Newspaper ads of the time show the range of Stolzenbach’s products. An ad in the Lima Times-Democrat claimed that “for anything on Earth good to eat, go to Stolzenbach,” while an October 1902 ad in the same paper announced that “crowned heads never ate better fruit cake than Stolzenbach now has.”
In 1904, the bakery was incorporated as Stolzenbach Baking Co.
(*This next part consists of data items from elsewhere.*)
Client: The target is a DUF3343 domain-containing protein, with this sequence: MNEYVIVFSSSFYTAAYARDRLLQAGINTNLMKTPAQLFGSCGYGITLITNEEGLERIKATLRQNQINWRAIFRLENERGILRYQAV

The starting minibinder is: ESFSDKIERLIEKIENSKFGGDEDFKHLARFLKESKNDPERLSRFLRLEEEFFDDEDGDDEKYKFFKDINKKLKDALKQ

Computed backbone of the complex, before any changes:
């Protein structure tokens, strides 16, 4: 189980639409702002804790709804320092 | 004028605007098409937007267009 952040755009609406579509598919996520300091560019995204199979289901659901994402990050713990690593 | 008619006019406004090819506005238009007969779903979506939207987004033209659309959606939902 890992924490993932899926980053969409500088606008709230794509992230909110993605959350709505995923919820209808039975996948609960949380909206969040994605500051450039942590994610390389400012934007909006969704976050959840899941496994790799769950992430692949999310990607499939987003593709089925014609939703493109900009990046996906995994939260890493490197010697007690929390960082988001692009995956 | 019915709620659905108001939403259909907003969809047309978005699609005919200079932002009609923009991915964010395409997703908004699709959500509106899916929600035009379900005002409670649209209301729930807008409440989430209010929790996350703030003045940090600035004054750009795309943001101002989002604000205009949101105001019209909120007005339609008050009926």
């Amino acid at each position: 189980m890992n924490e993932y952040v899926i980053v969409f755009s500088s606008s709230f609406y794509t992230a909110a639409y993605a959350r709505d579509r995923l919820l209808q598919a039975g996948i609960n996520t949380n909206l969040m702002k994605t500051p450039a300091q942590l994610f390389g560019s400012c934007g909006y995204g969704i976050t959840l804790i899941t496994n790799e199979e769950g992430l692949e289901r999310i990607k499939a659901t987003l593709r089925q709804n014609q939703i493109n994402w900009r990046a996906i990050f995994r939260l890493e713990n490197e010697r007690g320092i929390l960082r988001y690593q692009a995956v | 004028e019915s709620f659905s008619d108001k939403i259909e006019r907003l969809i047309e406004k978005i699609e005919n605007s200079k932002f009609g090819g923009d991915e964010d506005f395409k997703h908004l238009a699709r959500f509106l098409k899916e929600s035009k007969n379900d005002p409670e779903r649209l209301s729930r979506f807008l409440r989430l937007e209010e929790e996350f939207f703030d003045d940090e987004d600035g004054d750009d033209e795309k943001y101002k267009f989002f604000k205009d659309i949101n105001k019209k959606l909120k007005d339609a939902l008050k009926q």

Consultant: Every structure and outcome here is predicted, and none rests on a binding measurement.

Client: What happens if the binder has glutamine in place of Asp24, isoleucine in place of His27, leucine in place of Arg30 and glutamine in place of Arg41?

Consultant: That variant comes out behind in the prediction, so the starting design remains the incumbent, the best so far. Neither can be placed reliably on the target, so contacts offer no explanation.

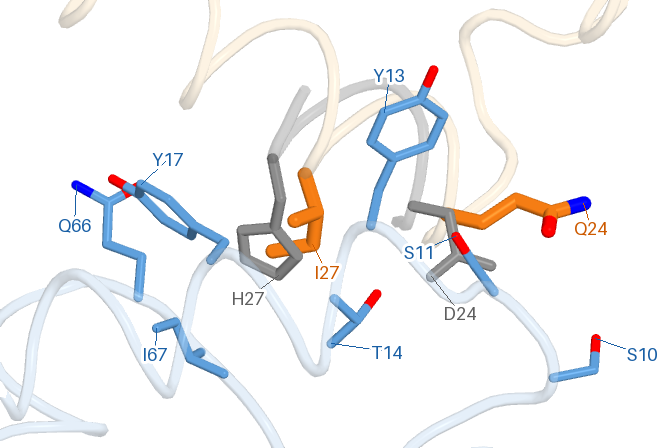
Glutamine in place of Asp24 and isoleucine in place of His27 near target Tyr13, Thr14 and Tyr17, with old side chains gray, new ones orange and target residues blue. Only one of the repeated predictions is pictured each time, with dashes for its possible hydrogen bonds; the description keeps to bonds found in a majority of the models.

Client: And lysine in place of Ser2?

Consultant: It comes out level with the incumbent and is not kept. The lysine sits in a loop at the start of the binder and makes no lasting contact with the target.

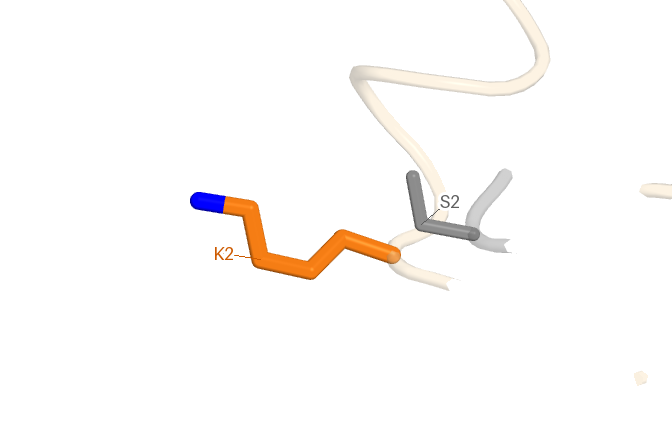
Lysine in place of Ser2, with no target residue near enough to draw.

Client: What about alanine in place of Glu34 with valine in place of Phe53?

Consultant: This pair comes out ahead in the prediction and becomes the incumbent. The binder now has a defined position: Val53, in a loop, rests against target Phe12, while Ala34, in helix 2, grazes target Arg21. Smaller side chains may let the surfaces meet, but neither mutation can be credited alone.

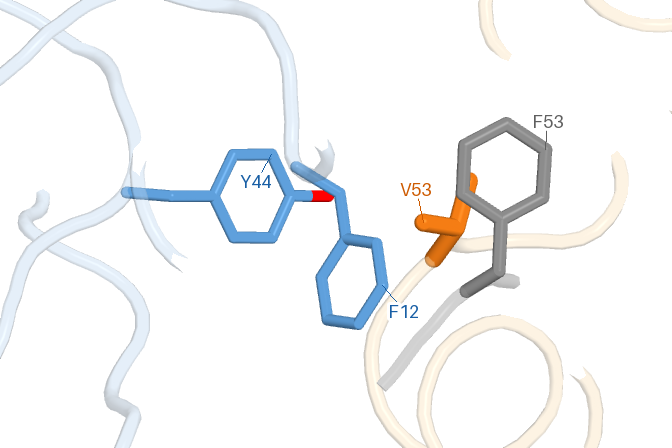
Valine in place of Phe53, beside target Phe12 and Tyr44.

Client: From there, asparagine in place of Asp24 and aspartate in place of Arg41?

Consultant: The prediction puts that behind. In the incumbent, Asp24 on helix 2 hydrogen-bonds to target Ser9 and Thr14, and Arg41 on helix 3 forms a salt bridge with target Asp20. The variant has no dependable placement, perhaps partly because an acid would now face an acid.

Two years later John H. Stolzenbach died. “He engaged in the baking and confectionary business as a partner with his sons, and has continued as a stockholder in the Stolzenbach Baking Co., which has grown to be a large and well-known institution in this city,” the Lima Daily News wrote in March 1906.
With the bakery on firm footing, Charles Stolzenbach began directing his energy in different directions “For a number of years under both Republican and Democratic administrations, he has been a member of the city board of health,” the 1906 history noted. “He is always prominent in any public-spirited movements, gives largely to charity, and fulfills every duty incumbent on a conscientious, broad-minded man and citizen.”
Stolzenbach’s tenure on the board of health continued under both Republicans and Democrats before almost coming to an end in 1913 under Lima’s only Socialist mayor. Corbin Shook, who rode a wave of Socialist popularity into office in 1911, sought to replace Stolzenbach during a spat with the chief city health officer, with whom Stolzenbach was allied. However, a compromise was forged in June 1913 and Stolzenbach served on the health board until his death nearly two decades later.
Stolzenbach also was a member of the city school board and one of the founders of Allen County Savings and Loan, which, in 1913, erected “Lima’s latest skyscraper” on the northwest corner of Market and Elizabeth streets. He was a director of the Lima Telephone and Telegraph Co. and, for several years, treasurer of the National Roofing Tile Co.
In 1914, when Stolzenbach was mentioned as one of the promoters of a new baseball park and team, he found himself denying rumors he would run the club. “I’m running a bakery — a big bakery — not a ball team,” he told the Daily News. “All I’ve done is agreed to take 20 feet of fence, but I’m going to continue to be a baker, not a baseball manager.”